一旁的白梓莘也安静地坐着,他本就是风华绝代的温润公子,此刻微停直的脊背更是添了三分禁欲的诱惑。
苍穹不言语,只是伸手执起面前的茶,细细地浅嘬了一口,然后透过朦胧的热气淡淡地看了自己的两个徒弟一眼。
南弦歌一直对着他笑得乖巧小意,白梓莘脸上温润清朗的笑容也未曾变过半分,就连嘴角的弧度都好像事先练习好了一般的恰到好处。
苍穹将茶杯放下,瓷器与木制的桌面相碰撞后发出不甚清脆却很是好听的声音,不大,却成功的让南弦歌和白梓莘默契的一同眨了眨眼。
“说吧,发生什么事了?你们竟然都解决不了?”苍穹那张帅的天怒人怨的脸上显露出几分笑意,却不似以往的笑容,而是好整以暇的似笑非笑,颇有些调侃的意味在里面。

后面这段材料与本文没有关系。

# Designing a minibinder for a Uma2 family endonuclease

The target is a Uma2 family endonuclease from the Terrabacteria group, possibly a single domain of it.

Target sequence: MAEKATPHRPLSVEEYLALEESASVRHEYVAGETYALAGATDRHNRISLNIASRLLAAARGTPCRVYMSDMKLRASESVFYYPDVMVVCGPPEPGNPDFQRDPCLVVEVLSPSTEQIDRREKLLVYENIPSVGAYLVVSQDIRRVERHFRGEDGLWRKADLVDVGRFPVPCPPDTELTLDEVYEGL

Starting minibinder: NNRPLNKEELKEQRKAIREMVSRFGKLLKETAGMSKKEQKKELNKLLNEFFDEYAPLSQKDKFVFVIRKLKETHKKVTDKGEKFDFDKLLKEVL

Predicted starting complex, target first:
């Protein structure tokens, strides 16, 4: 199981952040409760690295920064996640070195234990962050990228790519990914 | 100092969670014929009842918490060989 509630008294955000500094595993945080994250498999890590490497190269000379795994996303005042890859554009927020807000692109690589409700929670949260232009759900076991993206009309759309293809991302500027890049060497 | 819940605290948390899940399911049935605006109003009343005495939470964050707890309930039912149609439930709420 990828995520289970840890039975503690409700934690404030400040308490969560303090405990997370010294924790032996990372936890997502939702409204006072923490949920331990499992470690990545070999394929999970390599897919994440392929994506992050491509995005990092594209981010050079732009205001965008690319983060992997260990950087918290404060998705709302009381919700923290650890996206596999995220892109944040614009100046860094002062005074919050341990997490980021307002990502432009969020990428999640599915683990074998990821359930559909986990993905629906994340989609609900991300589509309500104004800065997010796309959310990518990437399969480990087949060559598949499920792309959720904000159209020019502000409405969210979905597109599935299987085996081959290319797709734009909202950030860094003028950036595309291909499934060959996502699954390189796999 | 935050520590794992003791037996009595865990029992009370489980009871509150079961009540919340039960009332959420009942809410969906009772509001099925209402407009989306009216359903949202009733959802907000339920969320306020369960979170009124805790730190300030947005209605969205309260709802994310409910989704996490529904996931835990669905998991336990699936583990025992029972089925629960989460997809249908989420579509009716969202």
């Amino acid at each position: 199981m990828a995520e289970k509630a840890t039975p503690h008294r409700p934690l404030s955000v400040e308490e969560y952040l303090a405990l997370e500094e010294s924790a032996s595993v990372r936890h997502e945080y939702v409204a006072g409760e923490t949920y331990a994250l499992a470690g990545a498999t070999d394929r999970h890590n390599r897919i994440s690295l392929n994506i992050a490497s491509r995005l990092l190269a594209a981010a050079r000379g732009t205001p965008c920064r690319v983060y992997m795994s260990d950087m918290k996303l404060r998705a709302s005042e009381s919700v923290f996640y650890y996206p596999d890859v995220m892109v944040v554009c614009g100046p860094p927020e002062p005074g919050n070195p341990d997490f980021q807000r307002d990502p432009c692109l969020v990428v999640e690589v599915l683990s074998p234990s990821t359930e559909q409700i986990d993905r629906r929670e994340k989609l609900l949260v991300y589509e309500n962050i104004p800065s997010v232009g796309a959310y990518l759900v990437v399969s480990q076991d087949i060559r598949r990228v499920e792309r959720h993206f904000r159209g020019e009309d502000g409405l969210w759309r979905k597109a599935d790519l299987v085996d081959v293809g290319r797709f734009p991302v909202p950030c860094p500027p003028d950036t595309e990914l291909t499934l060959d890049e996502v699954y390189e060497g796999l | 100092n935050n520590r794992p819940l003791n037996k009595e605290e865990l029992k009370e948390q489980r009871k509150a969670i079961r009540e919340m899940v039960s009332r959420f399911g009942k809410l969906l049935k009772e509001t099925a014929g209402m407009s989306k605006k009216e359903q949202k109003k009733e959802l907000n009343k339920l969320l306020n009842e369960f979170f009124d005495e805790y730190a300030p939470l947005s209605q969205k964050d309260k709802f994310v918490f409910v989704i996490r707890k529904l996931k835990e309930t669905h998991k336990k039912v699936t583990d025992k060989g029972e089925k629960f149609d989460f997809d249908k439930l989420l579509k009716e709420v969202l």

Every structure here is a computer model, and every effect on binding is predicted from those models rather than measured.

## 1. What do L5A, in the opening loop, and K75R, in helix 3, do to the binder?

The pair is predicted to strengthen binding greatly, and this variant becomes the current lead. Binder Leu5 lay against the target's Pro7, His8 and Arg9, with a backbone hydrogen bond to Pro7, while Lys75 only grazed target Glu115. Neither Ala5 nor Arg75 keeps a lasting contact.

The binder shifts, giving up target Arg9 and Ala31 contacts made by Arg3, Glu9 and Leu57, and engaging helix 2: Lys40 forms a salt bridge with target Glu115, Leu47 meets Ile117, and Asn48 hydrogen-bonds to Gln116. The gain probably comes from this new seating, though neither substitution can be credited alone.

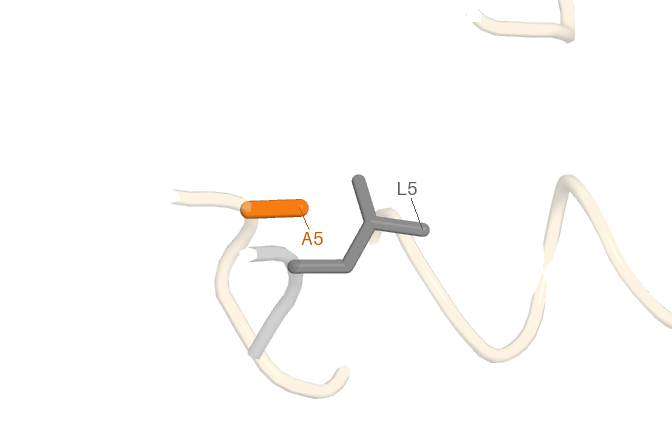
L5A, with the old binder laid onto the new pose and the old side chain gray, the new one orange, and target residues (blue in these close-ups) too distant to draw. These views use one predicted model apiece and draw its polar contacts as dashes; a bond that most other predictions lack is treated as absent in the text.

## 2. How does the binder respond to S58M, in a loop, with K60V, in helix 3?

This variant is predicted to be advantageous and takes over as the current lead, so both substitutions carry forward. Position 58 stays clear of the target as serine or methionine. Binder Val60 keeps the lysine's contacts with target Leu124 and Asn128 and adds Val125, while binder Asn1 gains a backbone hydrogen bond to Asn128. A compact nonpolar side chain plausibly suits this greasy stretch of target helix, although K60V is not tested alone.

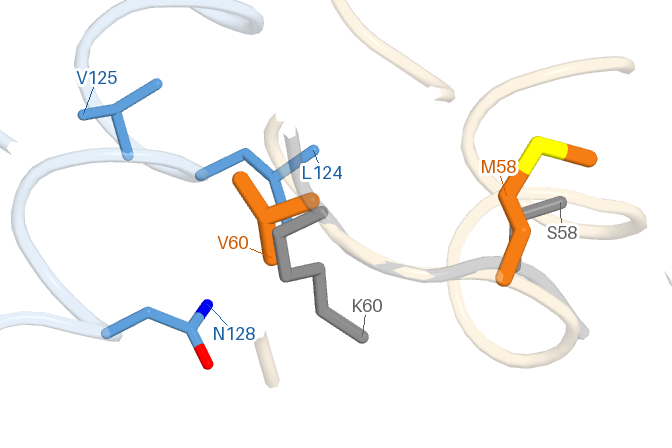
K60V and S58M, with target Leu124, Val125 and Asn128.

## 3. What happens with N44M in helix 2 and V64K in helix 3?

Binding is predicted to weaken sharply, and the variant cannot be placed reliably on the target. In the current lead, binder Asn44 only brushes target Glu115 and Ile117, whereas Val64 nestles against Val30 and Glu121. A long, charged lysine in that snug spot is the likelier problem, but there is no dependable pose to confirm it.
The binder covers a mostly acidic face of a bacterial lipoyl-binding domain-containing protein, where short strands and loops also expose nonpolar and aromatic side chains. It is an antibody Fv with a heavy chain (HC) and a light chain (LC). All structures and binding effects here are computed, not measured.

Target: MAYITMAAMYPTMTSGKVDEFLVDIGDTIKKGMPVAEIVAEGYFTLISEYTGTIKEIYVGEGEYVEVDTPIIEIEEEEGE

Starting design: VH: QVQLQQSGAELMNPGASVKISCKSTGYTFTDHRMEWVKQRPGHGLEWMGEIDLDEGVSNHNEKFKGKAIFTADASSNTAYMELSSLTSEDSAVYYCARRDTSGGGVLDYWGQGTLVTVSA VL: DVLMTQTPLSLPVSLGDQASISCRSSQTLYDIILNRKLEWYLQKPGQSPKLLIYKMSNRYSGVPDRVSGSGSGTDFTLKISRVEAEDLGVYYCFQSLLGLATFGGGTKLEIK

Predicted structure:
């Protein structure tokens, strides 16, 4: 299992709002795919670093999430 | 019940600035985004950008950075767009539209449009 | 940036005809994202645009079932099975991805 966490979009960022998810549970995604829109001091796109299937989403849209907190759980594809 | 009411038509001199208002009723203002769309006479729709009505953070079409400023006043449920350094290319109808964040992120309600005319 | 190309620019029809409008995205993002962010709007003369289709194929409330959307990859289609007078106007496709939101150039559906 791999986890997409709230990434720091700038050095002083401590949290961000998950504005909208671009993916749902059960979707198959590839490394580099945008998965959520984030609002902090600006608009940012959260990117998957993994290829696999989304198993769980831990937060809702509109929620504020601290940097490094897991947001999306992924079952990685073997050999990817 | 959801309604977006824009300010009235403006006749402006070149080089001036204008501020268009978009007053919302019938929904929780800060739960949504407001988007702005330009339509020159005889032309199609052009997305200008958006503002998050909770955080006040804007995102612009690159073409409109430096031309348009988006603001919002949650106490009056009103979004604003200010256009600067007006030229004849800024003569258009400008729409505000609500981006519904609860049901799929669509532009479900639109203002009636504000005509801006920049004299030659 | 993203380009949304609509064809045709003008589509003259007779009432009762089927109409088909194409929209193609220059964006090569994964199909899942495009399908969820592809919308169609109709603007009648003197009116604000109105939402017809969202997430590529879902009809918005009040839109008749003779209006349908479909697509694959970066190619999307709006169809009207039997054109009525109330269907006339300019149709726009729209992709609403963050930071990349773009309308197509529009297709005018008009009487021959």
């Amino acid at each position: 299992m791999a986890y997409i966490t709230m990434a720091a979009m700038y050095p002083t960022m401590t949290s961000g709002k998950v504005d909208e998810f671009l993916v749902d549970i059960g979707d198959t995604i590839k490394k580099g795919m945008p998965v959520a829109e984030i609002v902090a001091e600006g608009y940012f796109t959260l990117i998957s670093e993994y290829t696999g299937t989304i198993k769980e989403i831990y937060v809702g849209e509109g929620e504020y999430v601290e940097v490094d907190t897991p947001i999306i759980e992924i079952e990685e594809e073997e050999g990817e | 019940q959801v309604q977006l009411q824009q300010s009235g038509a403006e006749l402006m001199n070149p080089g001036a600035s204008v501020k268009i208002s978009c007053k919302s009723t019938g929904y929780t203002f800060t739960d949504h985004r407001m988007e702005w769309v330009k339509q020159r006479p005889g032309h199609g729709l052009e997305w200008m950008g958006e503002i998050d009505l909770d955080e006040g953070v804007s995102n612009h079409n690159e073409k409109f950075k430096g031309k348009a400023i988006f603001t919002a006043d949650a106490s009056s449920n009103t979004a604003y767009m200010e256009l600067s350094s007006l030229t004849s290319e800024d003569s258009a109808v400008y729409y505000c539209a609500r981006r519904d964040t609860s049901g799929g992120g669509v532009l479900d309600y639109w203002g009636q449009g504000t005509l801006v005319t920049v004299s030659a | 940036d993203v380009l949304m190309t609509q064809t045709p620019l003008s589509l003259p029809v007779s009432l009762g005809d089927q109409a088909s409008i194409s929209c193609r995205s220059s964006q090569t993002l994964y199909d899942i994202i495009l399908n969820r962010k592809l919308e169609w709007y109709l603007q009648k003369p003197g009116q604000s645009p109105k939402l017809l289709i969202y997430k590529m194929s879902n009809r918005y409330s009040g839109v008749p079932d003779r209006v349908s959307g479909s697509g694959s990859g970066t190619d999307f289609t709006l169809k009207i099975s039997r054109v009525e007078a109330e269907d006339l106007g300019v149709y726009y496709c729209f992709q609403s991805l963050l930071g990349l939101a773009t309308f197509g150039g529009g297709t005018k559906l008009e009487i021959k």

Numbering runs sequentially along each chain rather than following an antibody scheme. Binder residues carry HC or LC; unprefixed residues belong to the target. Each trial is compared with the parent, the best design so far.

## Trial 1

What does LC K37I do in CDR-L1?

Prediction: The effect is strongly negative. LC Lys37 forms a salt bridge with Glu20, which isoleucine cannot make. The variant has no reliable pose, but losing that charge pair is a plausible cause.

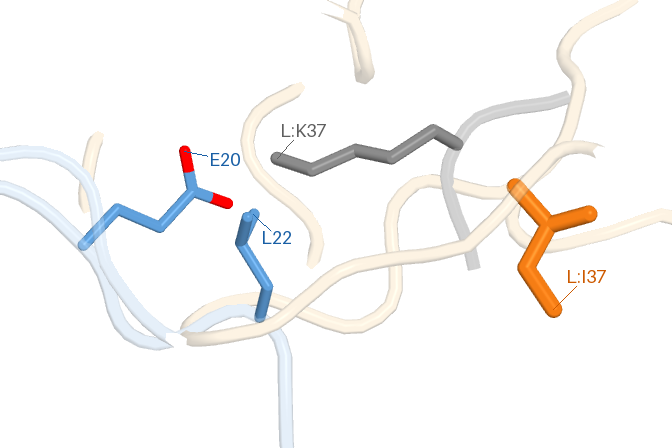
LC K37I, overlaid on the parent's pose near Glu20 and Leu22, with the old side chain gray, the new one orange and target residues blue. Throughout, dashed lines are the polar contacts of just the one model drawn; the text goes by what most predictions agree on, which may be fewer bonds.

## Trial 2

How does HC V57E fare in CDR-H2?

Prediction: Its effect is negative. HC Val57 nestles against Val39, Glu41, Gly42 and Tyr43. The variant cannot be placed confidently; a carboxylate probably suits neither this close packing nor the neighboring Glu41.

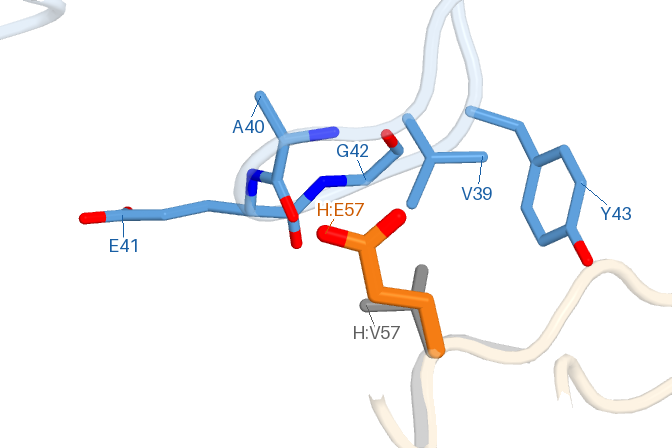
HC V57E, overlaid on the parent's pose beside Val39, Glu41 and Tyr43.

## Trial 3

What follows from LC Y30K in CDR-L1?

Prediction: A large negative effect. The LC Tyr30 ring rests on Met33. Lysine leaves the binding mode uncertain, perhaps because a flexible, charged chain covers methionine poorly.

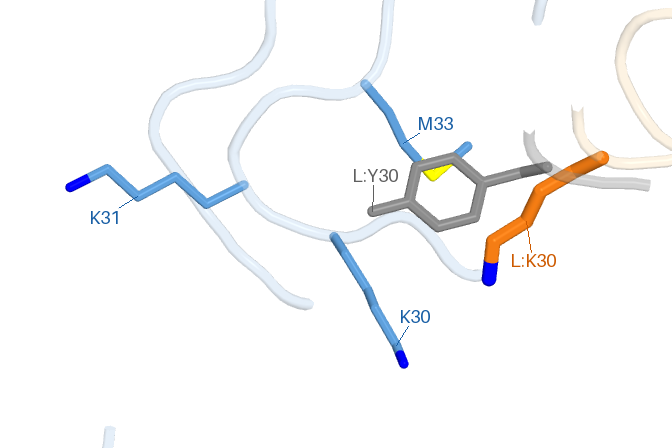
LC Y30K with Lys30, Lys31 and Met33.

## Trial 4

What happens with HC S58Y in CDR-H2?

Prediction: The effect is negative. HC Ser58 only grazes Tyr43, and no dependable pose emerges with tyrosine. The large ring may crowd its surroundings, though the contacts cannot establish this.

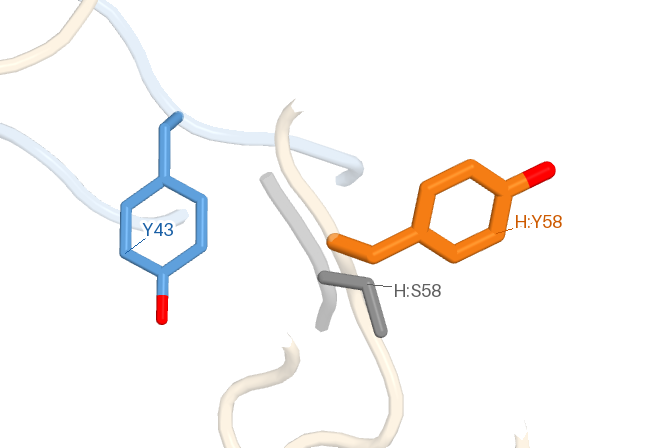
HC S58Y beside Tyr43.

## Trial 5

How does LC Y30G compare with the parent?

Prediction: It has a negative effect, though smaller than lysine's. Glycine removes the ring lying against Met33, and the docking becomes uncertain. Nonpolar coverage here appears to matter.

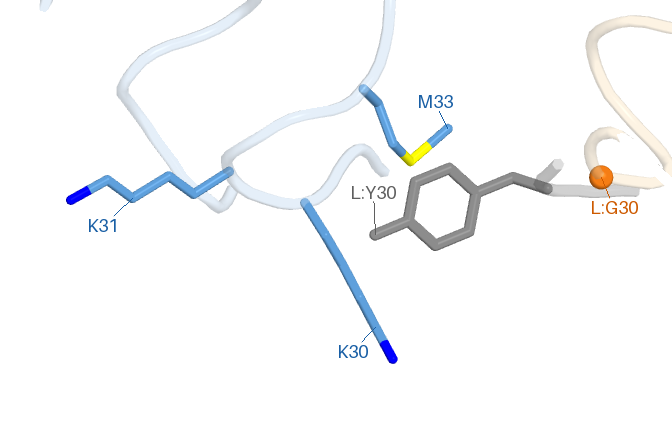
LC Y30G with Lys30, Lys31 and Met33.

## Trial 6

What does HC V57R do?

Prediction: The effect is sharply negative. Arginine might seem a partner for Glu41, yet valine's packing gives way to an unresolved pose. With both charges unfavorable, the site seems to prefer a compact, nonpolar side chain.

“……”南弦歌执壶的手一顿,白梓莘那完美从容的笑容也是一僵,随即两人都有些心虚不自然地对视一眼,各自看清彼此眼里的小心思。
“小白,说吧!”苍穹将自己的上身往后一仰,神色间多了几分不易察觉的轻笑,他俊美精致的面上却依然是严肃认真的,甚至隐隐的像是在板着脸,整个人透出一种压迫的势,压的人几乎喘不过气。
可他心里却早已经咧嘴笑得得意,想他苍穹这一生上百年,一身学问武识在江湖上也无人敢惹,更是收了三位得意弟子以传衣钵,这一生可谓是极尽精彩了。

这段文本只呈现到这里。